Report back every line below that carries the word "from".
[Start of Attachment]
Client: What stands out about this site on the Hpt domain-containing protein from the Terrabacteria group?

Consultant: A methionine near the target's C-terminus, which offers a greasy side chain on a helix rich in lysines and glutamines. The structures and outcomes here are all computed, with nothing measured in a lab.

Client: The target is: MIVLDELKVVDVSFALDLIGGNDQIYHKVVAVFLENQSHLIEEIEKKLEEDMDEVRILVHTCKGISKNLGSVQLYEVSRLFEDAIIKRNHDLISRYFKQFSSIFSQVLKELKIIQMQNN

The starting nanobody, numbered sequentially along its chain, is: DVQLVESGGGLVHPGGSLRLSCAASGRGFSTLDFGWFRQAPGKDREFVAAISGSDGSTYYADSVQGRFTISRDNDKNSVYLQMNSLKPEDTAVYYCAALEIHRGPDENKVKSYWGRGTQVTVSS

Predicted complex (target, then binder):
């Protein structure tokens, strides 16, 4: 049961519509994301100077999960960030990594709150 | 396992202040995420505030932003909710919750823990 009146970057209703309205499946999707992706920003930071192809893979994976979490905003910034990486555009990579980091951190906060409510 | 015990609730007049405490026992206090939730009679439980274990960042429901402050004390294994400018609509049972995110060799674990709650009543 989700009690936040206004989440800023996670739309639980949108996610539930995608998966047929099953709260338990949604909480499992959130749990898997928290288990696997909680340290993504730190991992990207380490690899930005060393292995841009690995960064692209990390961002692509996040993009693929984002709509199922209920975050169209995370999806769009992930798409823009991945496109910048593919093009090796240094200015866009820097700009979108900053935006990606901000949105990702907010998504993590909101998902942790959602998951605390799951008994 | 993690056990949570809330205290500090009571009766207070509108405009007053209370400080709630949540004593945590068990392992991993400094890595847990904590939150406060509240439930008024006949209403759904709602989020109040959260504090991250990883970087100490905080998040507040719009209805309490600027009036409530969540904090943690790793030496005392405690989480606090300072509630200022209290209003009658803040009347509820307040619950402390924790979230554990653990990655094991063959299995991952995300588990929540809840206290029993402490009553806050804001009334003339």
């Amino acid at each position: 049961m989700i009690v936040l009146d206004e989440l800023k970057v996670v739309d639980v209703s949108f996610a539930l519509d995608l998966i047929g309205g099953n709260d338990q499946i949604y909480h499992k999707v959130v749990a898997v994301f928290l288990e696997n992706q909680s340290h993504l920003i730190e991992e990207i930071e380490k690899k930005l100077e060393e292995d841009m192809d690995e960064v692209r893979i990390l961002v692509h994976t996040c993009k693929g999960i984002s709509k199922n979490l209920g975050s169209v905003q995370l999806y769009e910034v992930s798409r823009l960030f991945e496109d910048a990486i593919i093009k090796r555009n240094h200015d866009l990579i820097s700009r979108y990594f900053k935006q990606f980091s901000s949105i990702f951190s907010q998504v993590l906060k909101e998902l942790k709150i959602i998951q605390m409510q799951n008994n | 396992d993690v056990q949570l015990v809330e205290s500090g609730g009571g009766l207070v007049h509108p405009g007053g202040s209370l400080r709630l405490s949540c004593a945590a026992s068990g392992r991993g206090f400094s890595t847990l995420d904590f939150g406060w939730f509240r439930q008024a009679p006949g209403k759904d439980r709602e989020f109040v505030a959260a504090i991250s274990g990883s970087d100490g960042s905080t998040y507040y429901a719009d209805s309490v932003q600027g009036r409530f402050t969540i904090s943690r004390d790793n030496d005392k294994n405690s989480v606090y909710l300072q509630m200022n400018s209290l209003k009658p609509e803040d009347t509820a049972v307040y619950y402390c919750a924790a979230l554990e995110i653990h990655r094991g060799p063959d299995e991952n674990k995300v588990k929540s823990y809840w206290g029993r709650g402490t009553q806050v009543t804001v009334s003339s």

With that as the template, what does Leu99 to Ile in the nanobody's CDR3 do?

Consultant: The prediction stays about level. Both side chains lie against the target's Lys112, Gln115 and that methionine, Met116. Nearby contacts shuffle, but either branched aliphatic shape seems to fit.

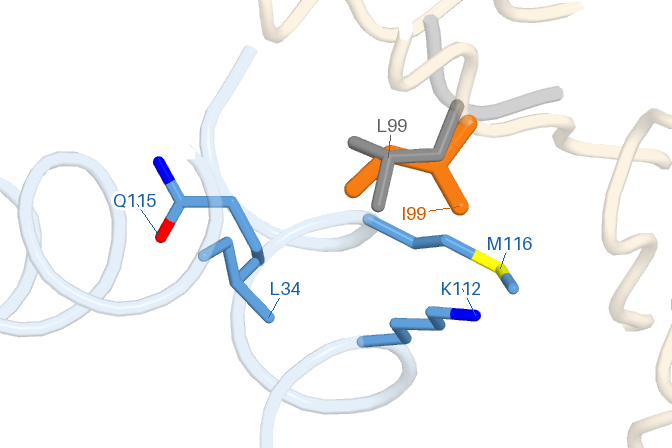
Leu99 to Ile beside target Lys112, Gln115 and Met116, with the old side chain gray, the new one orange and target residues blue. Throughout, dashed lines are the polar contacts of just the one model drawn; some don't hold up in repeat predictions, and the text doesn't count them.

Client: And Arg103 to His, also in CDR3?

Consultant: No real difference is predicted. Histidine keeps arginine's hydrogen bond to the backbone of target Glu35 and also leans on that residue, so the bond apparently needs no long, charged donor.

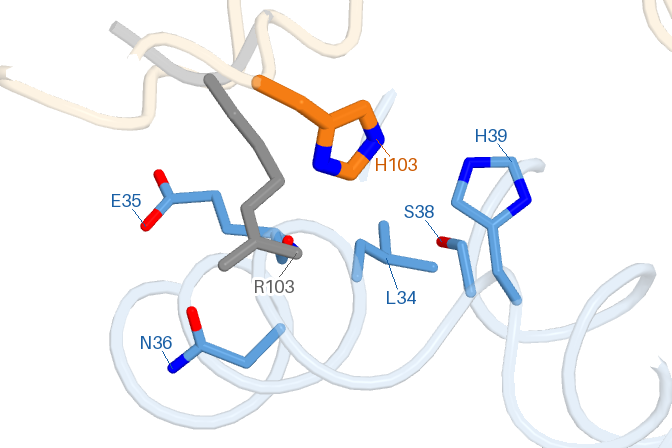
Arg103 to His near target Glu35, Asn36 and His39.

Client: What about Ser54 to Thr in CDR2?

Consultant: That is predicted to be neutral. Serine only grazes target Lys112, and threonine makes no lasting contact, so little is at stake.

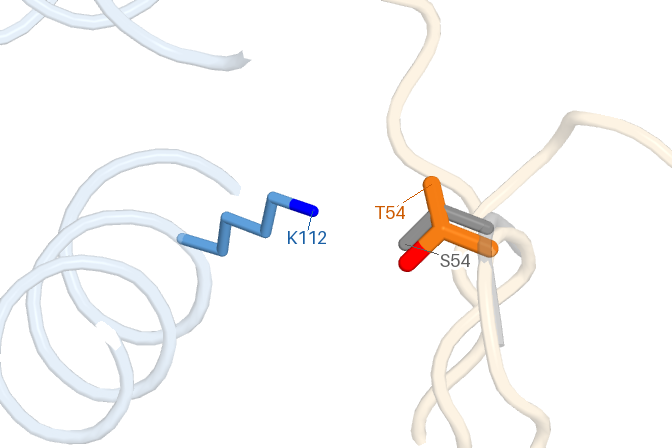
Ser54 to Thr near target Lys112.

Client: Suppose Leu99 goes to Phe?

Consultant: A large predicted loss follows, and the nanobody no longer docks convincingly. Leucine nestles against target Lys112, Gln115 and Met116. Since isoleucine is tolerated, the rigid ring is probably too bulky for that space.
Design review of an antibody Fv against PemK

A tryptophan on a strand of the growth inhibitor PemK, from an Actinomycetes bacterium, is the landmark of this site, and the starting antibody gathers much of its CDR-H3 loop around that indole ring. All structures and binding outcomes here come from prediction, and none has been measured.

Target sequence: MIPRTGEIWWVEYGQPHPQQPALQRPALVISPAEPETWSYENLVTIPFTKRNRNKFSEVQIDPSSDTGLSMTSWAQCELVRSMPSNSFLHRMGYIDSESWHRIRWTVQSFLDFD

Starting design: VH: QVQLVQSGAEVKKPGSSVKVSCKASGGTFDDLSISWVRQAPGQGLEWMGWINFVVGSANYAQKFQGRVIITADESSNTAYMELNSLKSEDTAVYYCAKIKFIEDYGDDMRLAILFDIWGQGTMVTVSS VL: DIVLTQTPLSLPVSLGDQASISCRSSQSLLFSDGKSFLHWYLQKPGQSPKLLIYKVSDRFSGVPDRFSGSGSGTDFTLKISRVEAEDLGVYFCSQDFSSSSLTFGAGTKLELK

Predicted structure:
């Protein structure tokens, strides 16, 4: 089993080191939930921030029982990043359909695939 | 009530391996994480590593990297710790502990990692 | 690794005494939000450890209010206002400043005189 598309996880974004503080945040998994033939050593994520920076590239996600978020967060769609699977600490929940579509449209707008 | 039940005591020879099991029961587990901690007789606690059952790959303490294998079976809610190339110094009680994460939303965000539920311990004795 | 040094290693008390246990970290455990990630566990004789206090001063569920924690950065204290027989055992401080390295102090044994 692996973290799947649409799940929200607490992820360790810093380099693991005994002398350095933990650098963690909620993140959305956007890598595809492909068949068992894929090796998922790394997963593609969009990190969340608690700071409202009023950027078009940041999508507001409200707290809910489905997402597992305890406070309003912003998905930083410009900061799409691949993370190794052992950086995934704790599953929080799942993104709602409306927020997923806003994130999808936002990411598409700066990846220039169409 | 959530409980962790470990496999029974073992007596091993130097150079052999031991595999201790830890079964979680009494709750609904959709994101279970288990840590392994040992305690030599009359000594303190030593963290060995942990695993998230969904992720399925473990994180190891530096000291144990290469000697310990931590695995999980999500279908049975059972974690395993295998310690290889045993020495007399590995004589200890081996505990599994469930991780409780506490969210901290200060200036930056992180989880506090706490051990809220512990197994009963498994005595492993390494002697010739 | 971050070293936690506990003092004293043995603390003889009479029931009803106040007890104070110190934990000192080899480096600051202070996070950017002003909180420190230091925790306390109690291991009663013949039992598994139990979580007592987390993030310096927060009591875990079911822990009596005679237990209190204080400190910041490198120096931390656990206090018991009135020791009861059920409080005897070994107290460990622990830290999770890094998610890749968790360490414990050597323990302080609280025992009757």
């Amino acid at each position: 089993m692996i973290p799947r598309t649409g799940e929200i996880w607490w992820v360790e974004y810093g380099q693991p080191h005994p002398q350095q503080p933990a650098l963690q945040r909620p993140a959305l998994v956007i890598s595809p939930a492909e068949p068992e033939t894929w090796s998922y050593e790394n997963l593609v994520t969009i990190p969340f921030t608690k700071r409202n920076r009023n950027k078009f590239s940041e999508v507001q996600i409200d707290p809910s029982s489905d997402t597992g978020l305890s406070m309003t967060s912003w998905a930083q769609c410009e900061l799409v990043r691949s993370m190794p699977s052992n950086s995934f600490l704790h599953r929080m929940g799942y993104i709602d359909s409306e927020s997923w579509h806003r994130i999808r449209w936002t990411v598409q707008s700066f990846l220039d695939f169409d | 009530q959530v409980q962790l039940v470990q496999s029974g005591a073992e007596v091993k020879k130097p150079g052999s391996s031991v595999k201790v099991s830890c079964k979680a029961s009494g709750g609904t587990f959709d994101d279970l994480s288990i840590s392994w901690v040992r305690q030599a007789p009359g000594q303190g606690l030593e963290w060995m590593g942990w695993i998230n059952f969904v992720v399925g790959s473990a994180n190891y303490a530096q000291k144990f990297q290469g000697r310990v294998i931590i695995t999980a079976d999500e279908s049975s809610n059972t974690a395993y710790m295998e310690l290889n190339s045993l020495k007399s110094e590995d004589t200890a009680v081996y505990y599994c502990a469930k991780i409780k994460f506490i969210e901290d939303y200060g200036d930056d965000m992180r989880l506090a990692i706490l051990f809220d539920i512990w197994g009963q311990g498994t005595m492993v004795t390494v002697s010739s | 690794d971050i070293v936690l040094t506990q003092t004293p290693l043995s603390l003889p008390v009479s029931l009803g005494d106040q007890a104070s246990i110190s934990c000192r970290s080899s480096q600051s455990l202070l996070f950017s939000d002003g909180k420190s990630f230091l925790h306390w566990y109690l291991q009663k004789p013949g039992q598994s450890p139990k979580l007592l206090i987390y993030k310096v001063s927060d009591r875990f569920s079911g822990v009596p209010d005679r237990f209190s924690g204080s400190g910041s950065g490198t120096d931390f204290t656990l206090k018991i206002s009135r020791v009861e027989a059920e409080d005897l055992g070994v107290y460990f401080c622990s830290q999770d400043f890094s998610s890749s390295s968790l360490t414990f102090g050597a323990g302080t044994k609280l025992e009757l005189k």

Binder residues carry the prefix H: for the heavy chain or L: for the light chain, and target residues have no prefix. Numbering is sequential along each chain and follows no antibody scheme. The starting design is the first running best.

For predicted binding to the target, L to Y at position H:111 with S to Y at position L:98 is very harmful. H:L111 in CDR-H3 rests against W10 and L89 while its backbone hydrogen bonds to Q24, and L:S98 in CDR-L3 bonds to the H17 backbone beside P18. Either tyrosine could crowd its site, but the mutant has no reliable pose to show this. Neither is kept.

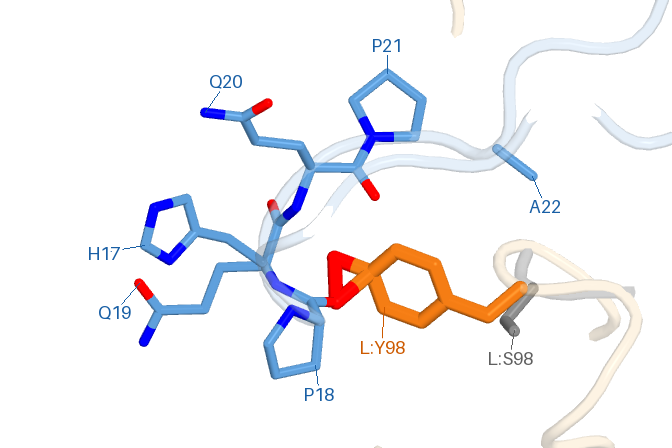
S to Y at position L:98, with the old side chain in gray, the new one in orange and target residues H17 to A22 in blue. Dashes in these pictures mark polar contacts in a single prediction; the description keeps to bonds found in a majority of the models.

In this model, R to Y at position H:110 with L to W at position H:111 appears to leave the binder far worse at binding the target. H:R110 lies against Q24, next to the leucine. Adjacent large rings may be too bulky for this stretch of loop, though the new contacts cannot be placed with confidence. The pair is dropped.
[End of Attachment]
Completed task:
Client: What stands out about this site on the Hpt domain-containing protein from the Terrabacteria group?
A tryptophan on a strand of the growth inhibitor PemK, from an Actinomycetes bacterium, is the landmark of this site, and the starting antibody gathers much of its CDR-H3 loop around that indole ring. All structures and binding outcomes here come from prediction, and none has been measured.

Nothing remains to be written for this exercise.